== Requirement ==
Filter the entries below, keeping only lines with the word "EVQLVESGGGQVETGGSLRLSCQASGSGFEDYDIAWFRQRPGKEREFVATIRAIDLKTTYGSSVKGRFTISRDNAKSTVYLQMNSLKPEDTAVYYCYALNDFEGSWGQGTQVTVSS".

== Data for analysis ==
((
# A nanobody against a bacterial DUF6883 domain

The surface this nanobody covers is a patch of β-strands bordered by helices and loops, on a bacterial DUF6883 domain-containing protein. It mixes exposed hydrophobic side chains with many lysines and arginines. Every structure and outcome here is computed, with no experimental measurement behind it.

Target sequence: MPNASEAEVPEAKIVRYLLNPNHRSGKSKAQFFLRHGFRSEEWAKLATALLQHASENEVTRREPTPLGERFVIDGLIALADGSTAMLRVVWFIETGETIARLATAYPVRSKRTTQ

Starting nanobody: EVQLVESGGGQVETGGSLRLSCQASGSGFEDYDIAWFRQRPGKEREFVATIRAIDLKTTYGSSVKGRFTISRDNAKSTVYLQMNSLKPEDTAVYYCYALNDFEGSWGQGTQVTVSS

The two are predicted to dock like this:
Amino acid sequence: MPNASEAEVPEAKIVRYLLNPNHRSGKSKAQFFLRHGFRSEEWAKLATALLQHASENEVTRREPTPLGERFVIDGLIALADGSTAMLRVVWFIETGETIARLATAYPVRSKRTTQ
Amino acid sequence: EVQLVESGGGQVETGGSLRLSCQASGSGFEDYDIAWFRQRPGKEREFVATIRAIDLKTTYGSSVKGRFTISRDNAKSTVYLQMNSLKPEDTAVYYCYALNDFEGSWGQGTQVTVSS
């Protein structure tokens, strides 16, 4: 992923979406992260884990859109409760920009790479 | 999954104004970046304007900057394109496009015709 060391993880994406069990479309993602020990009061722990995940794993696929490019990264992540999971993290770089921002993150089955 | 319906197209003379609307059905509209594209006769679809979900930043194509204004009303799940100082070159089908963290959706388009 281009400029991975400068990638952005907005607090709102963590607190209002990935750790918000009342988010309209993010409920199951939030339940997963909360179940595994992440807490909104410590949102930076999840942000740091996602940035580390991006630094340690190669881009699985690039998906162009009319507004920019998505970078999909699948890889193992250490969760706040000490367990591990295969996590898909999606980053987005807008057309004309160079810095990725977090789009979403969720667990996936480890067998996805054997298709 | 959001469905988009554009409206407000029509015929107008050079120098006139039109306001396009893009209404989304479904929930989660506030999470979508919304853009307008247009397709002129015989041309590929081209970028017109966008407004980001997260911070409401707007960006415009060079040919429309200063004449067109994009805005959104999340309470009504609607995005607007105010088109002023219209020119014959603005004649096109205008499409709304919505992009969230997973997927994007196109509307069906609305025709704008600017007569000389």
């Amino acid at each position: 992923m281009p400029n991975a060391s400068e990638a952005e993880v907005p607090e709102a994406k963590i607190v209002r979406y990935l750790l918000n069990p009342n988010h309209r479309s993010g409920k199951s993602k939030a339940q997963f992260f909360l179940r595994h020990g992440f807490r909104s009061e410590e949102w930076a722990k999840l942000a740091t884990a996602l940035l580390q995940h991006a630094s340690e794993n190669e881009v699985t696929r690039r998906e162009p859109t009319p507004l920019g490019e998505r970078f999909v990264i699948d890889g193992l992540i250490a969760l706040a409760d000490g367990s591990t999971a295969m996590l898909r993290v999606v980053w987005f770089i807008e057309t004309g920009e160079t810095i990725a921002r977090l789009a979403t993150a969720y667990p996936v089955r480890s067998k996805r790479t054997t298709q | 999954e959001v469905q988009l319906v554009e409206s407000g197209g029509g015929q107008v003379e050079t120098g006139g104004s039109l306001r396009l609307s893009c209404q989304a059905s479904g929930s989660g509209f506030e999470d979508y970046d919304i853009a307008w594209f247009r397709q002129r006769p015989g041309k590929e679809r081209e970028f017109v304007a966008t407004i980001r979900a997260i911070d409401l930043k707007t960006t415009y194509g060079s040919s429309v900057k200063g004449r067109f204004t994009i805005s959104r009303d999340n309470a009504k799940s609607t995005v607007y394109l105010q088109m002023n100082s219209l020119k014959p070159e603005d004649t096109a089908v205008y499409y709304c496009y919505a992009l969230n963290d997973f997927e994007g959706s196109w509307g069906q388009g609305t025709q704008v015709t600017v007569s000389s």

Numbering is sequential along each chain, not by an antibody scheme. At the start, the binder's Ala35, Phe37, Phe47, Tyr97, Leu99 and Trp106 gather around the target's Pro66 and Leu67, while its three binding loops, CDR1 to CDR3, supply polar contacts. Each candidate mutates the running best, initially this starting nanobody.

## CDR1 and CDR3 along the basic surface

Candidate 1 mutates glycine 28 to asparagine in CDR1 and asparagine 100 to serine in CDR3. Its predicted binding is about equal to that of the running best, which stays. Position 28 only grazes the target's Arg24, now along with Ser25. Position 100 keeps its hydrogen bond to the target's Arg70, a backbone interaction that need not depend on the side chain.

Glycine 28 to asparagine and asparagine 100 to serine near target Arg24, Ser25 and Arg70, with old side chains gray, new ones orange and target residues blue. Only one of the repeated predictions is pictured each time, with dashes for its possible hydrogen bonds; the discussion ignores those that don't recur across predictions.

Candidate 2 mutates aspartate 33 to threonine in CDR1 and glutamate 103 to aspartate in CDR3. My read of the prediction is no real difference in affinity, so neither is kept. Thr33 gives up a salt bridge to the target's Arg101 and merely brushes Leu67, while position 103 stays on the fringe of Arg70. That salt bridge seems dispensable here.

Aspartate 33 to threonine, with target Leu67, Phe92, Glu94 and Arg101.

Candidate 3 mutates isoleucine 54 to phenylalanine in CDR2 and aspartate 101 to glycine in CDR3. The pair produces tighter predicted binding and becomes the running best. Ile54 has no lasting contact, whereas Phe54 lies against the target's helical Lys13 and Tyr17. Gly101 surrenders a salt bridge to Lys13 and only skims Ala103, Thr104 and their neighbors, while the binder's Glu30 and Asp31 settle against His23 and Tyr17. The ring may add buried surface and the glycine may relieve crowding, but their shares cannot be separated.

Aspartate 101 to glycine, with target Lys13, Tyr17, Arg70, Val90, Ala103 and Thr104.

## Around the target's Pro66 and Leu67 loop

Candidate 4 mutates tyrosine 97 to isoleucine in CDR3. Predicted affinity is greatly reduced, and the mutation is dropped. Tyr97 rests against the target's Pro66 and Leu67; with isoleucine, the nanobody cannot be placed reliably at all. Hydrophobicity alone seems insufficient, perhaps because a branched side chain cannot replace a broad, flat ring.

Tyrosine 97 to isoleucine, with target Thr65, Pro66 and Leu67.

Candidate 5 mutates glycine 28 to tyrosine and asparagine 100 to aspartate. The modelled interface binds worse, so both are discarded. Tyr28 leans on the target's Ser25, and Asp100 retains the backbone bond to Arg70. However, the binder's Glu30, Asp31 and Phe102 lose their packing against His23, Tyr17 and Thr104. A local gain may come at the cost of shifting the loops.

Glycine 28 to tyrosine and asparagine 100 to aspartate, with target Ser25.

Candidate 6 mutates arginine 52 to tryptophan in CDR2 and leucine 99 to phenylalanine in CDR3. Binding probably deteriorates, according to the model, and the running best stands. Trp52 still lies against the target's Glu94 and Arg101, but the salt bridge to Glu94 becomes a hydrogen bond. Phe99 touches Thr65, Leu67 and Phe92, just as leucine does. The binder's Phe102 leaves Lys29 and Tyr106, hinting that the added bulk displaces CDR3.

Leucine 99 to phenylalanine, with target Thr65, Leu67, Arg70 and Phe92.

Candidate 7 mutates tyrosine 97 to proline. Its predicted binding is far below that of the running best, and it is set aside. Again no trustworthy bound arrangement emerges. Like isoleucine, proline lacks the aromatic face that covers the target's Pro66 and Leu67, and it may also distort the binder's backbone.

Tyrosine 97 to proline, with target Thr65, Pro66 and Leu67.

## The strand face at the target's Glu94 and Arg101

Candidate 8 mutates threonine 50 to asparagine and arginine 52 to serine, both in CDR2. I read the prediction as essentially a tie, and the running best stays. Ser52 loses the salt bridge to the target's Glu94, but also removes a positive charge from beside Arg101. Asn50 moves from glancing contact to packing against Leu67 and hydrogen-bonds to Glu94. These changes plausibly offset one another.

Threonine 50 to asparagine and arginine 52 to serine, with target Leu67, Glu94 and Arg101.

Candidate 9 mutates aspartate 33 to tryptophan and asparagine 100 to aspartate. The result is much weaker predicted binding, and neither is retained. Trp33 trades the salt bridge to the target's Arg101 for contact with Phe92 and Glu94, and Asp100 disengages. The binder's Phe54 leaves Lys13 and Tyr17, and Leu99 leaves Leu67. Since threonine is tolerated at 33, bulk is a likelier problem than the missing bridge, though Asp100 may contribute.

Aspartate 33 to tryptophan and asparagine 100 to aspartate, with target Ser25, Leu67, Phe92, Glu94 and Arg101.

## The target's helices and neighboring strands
))
((
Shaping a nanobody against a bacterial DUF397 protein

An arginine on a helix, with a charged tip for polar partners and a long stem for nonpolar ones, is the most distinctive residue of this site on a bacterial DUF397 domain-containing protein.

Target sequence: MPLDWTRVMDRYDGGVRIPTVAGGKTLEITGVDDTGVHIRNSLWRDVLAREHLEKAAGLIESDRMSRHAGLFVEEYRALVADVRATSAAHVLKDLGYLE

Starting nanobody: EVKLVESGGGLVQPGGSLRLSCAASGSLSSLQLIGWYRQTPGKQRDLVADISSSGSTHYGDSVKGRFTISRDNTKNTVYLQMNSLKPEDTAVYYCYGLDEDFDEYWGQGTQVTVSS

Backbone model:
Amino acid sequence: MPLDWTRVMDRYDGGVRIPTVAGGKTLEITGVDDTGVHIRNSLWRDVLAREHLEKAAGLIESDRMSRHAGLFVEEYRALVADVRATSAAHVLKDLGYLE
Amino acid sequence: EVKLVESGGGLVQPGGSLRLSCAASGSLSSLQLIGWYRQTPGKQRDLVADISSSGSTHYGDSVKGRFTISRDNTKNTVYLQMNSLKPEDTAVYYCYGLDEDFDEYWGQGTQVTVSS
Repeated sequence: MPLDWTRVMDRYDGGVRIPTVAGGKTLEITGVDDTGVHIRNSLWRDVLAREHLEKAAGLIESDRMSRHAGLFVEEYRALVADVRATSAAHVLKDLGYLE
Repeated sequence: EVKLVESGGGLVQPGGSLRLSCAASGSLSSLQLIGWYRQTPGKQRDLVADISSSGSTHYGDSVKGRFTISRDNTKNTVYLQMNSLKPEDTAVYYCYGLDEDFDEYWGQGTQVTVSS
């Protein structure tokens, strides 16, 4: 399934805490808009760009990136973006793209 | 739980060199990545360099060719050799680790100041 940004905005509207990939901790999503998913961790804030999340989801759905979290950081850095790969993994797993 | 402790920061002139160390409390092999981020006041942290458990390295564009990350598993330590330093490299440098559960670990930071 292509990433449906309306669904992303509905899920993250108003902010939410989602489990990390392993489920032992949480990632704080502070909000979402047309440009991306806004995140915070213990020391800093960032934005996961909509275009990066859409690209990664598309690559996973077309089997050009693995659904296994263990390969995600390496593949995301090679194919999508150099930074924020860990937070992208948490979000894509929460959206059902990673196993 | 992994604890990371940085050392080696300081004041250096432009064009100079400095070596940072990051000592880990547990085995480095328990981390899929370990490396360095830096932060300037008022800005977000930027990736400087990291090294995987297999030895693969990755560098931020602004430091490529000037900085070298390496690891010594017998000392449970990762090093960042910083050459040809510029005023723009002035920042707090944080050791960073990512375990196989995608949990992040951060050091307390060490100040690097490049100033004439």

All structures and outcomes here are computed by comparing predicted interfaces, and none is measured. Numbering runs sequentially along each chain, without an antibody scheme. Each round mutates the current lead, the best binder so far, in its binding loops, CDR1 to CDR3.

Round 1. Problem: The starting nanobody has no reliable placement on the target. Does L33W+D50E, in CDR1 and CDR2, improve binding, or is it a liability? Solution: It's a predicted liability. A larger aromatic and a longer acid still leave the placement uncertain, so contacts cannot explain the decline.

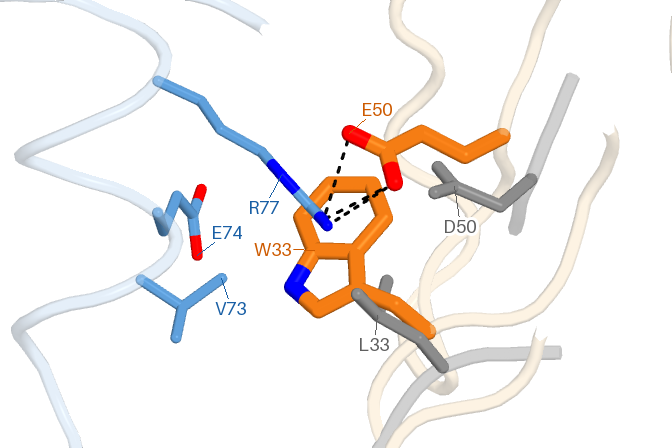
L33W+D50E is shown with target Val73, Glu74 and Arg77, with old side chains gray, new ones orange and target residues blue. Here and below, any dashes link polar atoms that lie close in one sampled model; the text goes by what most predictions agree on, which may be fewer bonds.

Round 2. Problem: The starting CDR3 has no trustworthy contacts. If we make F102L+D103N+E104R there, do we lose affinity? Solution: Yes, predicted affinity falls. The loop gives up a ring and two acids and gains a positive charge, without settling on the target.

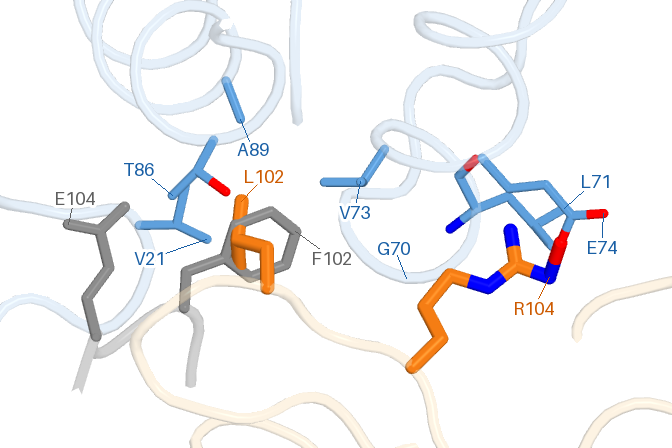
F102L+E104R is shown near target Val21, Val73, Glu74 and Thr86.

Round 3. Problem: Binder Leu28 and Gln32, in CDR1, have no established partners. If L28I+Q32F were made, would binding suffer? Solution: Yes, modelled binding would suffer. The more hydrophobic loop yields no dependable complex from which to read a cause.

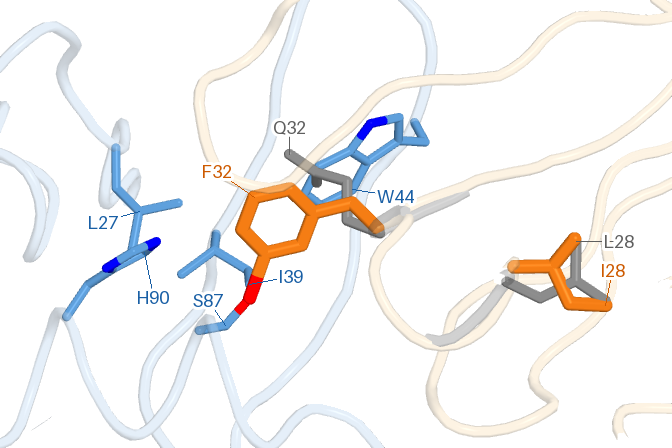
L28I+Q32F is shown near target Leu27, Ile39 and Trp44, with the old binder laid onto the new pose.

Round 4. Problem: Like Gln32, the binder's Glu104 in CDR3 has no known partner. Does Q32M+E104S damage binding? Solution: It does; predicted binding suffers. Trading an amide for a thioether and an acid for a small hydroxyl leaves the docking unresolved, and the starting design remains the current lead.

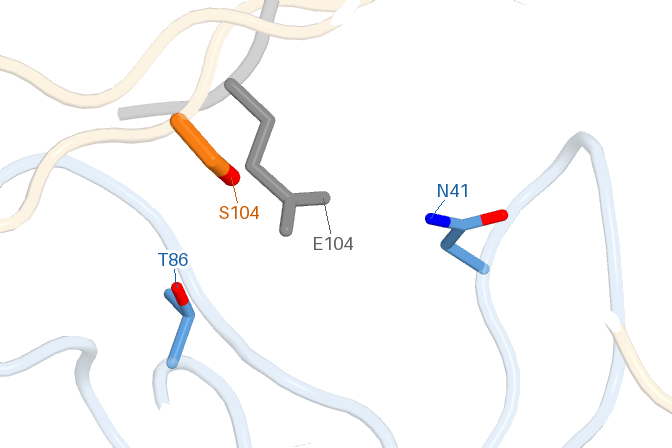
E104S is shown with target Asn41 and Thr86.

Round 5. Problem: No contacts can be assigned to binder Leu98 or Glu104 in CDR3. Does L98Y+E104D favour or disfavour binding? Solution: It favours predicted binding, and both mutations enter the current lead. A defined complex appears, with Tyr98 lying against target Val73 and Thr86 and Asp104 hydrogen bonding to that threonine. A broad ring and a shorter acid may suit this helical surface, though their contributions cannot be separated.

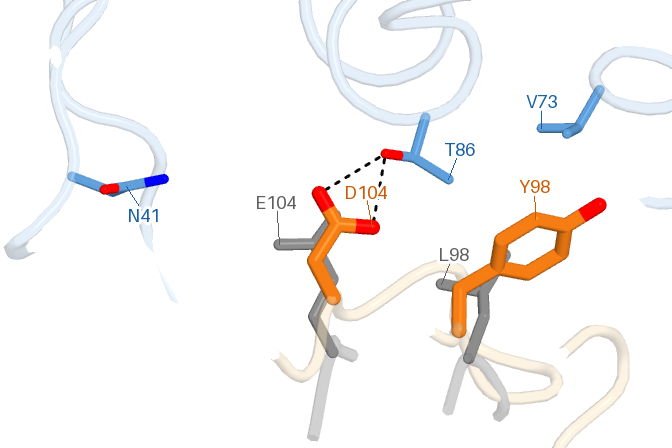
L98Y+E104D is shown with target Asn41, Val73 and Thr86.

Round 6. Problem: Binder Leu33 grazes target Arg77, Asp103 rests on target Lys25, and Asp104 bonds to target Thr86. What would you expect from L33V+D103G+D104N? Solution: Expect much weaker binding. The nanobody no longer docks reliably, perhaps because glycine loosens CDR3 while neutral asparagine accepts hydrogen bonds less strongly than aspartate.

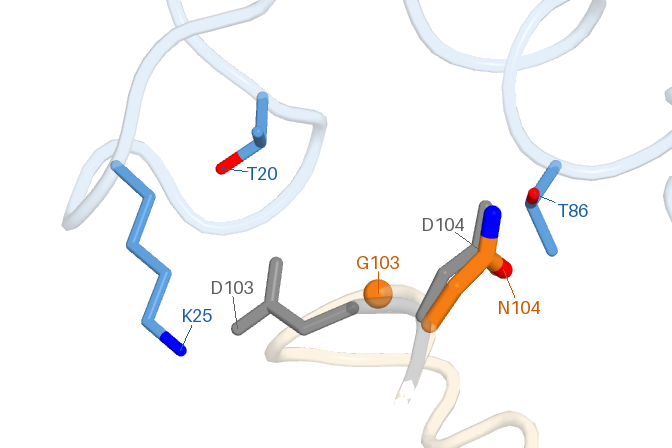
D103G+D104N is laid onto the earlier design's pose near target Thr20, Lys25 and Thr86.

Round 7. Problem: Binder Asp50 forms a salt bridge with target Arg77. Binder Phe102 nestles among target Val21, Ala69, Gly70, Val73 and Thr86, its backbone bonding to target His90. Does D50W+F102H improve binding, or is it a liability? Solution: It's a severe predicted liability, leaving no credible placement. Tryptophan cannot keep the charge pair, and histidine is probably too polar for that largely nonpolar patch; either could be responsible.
))
== Output of the task ==
Starting nanobody: EVQLVESGGGQVETGGSLRLSCQASGSGFEDYDIAWFRQRPGKEREFVATIRAIDLKTTYGSSVKGRFTISRDNAKSTVYLQMNSLKPEDTAVYYCYALNDFEGSWGQGTQVTVSS
Amino acid sequence: EVQLVESGGGQVETGGSLRLSCQASGSGFEDYDIAWFRQRPGKEREFVATIRAIDLKTTYGSSVKGRFTISRDNAKSTVYLQMNSLKPEDTAVYYCYALNDFEGSWGQGTQVTVSS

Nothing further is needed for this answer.